Records contained in a dataset:
★ ★ ★ ★

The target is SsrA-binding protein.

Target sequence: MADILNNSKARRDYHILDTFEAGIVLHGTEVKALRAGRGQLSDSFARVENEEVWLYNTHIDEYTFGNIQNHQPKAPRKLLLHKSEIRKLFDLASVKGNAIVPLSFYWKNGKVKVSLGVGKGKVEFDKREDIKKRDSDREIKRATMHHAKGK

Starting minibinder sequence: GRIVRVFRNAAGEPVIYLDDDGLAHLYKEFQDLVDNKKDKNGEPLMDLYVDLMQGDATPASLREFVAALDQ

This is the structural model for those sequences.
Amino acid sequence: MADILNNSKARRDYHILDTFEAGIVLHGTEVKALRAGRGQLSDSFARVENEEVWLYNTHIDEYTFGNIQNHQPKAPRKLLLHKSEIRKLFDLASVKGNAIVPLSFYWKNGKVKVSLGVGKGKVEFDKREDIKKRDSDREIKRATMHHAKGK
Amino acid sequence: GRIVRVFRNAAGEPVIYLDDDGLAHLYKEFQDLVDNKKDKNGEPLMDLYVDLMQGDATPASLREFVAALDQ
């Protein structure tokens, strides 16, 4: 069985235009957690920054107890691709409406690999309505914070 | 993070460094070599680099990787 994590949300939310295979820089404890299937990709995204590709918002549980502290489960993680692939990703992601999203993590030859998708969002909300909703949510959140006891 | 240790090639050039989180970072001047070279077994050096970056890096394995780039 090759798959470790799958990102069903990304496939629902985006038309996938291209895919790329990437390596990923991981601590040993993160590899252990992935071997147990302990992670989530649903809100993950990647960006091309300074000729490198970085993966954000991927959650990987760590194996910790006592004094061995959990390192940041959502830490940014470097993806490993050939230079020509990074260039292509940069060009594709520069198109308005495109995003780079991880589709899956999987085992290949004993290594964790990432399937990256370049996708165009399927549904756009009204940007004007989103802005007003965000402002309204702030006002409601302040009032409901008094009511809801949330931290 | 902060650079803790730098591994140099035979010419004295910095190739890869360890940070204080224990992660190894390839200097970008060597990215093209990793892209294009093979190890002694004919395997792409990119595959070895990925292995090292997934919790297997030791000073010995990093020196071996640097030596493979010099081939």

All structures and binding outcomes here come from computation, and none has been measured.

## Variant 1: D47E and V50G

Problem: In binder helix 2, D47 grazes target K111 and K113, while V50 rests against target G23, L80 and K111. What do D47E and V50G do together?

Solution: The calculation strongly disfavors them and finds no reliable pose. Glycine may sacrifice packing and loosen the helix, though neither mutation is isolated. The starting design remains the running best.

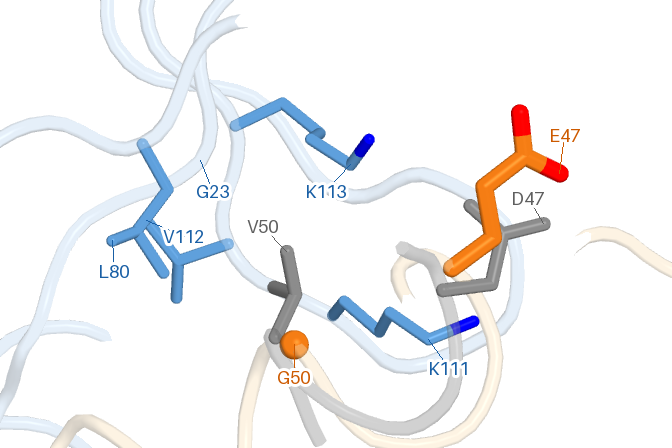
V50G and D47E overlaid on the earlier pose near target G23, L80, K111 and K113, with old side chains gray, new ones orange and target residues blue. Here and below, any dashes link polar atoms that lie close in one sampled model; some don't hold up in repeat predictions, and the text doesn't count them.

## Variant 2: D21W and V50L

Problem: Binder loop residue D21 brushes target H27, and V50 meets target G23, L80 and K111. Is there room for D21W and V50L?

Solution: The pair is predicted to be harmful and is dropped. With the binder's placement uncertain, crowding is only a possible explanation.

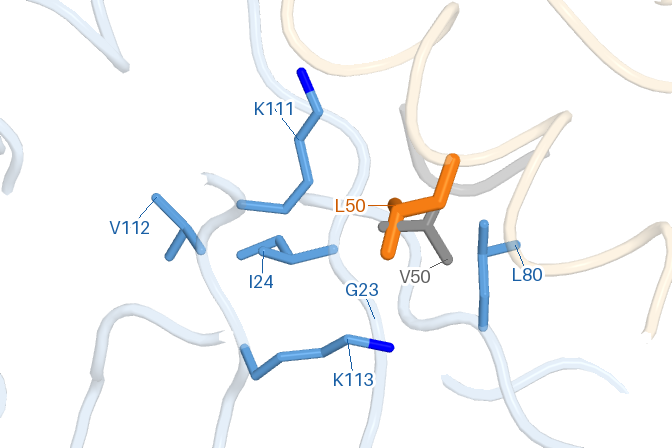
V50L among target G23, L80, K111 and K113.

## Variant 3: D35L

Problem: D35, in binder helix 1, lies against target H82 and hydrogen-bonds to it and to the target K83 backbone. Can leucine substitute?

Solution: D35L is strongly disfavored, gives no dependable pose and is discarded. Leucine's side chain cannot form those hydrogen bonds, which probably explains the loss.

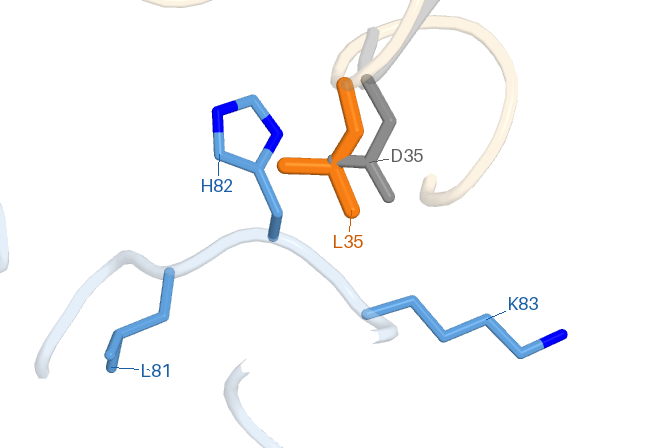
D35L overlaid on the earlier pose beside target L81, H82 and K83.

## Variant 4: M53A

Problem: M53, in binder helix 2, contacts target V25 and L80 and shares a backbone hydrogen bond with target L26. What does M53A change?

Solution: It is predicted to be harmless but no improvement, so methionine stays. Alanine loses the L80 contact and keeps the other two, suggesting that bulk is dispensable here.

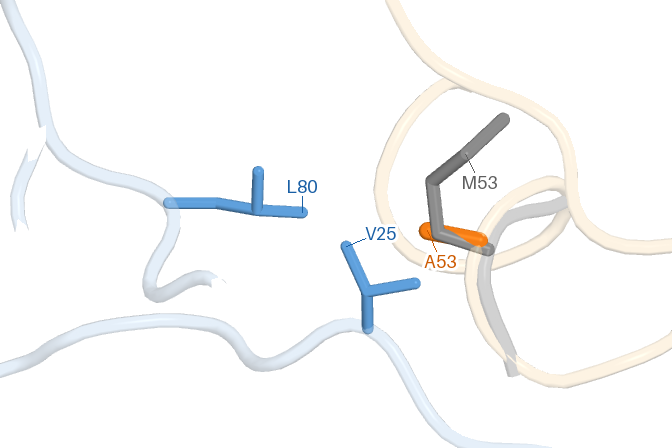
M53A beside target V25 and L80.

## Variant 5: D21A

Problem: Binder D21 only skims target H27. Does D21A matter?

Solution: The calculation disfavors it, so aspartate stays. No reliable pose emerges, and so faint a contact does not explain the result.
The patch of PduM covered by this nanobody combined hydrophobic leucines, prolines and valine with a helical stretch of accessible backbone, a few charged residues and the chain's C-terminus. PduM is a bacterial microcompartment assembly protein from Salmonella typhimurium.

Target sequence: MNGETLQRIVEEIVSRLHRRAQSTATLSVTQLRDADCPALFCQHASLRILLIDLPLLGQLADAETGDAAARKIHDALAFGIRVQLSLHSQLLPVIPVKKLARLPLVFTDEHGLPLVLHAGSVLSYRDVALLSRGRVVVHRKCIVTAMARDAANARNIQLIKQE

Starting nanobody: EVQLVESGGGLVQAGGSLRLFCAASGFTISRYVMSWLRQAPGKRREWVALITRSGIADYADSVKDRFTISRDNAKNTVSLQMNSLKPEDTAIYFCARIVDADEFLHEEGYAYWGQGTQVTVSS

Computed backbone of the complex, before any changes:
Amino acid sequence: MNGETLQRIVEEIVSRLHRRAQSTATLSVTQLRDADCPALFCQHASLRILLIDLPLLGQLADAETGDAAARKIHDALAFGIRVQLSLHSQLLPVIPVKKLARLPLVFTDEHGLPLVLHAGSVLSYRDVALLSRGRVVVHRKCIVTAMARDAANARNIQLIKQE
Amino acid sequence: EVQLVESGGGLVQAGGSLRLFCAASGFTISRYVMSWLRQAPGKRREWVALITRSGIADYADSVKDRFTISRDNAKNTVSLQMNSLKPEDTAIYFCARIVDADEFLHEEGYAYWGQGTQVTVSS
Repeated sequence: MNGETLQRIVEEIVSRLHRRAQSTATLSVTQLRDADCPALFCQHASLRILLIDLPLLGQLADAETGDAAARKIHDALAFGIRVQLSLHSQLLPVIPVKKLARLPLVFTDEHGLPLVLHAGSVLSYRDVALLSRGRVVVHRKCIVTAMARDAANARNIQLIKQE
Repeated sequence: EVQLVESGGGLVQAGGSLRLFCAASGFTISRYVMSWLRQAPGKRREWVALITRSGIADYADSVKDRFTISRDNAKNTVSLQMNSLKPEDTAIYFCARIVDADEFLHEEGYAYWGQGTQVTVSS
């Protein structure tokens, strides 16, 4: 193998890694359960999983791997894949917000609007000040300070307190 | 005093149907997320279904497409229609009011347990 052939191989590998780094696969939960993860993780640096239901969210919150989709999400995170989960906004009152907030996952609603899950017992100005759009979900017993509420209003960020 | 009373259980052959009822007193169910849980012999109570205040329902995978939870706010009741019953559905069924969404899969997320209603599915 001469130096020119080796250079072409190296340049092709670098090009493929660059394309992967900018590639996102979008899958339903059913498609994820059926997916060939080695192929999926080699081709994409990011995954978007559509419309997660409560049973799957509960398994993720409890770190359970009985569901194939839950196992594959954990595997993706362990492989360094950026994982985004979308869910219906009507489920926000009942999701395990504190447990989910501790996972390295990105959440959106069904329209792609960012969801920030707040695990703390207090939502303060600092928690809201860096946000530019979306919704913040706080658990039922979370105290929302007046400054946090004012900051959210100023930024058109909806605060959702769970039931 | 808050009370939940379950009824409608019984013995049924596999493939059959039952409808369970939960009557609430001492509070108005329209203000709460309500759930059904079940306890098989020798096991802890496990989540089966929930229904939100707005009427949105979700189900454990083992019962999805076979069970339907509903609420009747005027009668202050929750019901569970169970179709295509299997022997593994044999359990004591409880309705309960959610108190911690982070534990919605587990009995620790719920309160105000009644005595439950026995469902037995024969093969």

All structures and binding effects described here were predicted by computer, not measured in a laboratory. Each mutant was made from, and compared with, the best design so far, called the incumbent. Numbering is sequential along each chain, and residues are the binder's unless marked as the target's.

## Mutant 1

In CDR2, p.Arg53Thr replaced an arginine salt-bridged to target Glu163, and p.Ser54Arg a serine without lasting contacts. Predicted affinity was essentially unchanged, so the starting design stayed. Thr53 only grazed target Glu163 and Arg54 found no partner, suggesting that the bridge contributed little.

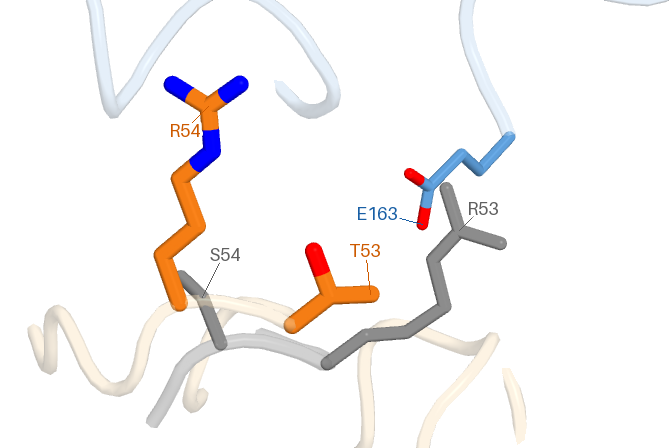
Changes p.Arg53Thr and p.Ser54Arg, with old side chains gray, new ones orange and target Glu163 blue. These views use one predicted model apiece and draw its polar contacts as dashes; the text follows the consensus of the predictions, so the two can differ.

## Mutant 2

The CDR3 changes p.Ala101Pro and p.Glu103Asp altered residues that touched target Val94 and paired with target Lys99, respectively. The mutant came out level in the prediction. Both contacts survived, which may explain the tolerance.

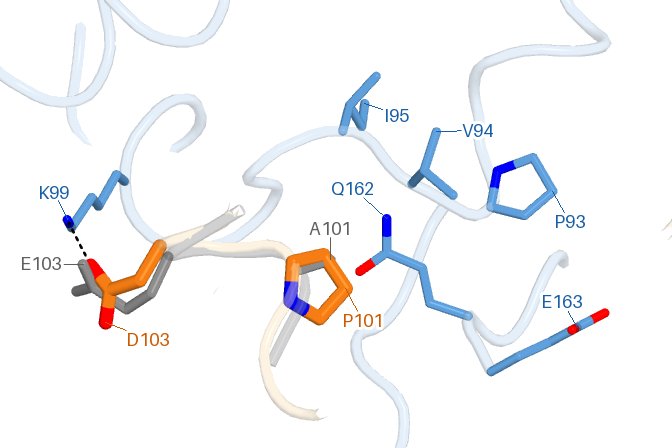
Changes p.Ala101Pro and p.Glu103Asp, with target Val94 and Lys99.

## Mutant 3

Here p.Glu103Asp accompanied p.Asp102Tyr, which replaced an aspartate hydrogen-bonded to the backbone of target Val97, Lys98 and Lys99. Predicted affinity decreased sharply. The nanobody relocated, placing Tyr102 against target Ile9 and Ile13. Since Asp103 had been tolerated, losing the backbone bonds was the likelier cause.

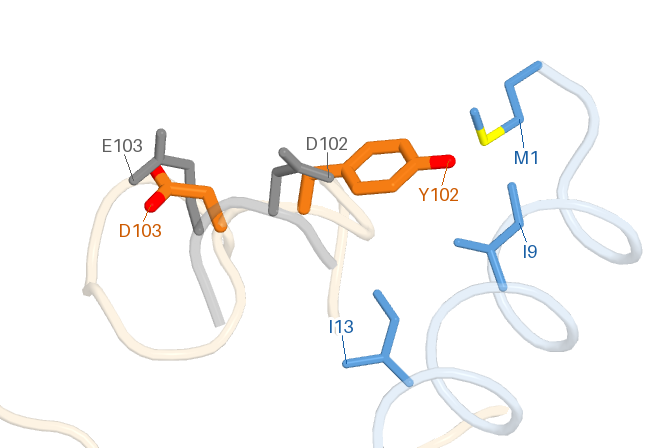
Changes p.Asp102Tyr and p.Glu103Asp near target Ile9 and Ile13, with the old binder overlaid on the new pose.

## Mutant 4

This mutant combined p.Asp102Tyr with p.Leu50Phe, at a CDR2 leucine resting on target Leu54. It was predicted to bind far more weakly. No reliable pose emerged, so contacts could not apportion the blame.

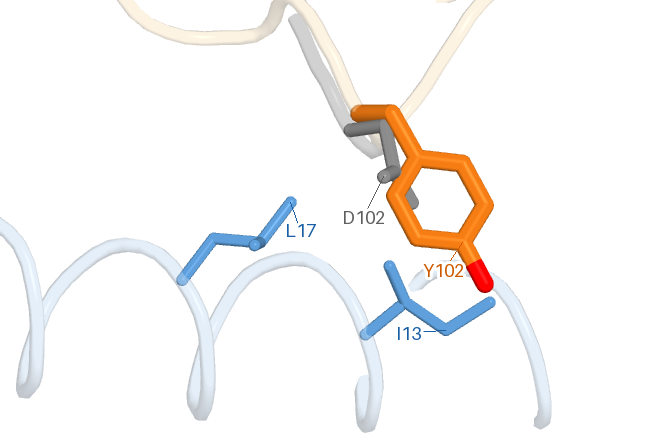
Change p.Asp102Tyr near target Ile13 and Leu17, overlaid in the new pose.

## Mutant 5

★ ★ ★ ★

About this task: Lines with "replaced": return each one from the data above.

Response below:
In CDR2, p.Arg53Thr replaced an arginine salt-bridged to target Glu163, and p.Ser54Arg a serine without lasting contacts. Predicted affinity was essentially unchanged, so the starting design stayed. Thr53 only grazed target Glu163 and Arg54 found no partner, suggesting that the bridge contributed little.
Here p.Glu103Asp accompanied p.Asp102Tyr, which replaced an aspartate hydrogen-bonded to the backbone of target Val97, Lys98 and Lys99. Predicted affinity decreased sharply. The nanobody relocated, placing Tyr102 against target Ile9 and Ile13. Since Asp103 had been tolerated, losing the backbone bonds was the likelier cause.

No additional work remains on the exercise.